---------- Given information

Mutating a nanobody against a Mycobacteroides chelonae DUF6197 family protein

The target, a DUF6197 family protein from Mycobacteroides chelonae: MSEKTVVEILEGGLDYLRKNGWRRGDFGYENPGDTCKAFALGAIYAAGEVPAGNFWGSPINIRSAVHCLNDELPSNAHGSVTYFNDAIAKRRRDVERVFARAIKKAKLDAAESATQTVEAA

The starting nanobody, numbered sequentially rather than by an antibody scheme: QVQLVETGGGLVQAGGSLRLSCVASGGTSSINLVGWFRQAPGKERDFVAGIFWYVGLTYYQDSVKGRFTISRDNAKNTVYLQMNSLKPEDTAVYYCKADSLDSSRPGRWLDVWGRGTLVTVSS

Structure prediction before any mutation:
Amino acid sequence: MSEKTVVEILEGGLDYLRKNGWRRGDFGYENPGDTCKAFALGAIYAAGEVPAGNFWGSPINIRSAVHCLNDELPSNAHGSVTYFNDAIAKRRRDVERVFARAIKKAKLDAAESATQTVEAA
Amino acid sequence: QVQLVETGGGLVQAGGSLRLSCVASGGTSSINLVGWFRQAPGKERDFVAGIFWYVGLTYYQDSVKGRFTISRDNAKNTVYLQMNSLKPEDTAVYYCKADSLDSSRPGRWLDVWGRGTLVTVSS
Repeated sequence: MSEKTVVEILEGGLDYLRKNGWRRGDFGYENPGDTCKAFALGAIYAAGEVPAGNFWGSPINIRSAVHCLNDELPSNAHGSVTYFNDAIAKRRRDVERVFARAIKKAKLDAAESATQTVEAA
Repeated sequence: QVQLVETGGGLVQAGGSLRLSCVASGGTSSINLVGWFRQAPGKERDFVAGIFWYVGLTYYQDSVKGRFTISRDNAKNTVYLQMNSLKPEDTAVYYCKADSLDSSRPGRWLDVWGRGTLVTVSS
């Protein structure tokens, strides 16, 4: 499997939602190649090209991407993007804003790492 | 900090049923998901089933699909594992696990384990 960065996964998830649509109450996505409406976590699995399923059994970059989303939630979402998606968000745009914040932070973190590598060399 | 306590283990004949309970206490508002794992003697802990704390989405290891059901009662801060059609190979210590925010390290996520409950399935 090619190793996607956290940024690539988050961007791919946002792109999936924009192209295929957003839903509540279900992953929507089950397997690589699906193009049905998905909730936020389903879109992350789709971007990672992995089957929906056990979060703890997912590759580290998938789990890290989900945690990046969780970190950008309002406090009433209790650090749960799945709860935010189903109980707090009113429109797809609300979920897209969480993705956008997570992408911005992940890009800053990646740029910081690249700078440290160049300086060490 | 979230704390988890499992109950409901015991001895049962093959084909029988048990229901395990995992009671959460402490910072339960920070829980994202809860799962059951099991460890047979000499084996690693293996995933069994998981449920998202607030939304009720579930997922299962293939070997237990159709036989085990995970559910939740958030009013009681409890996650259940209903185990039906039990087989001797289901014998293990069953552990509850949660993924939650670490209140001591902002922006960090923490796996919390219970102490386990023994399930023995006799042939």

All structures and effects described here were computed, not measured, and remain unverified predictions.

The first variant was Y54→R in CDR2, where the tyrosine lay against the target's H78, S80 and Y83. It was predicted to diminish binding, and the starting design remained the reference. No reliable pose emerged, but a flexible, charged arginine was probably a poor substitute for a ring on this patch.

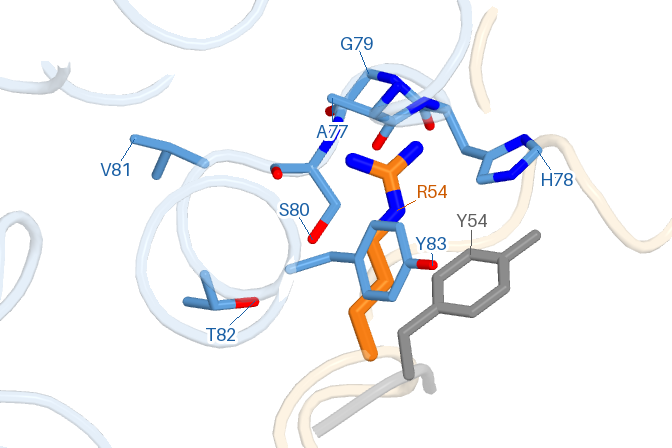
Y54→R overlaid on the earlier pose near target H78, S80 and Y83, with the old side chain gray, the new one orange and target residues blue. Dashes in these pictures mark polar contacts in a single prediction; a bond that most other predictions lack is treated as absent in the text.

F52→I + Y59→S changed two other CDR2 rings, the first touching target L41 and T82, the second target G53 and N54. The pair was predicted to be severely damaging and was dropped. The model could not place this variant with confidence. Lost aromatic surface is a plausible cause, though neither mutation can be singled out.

--------------------

§ Your task
Report every line containing the string "family" in the material.

§ Response
Mutating a nanobody against a Mycobacteroides chelonae DUF6197 family protein
The target, a DUF6197 family protein from Mycobacteroides chelonae: MSEKTVVEILEGGLDYLRKNGWRRGDFGYENPGDTCKAFALGAIYAAGEVPAGNFWGSPINIRSAVHCLNDELPSNAHGSVTYFNDAIAKRRRDVERVFARAIKKAKLDAAESATQTVEAA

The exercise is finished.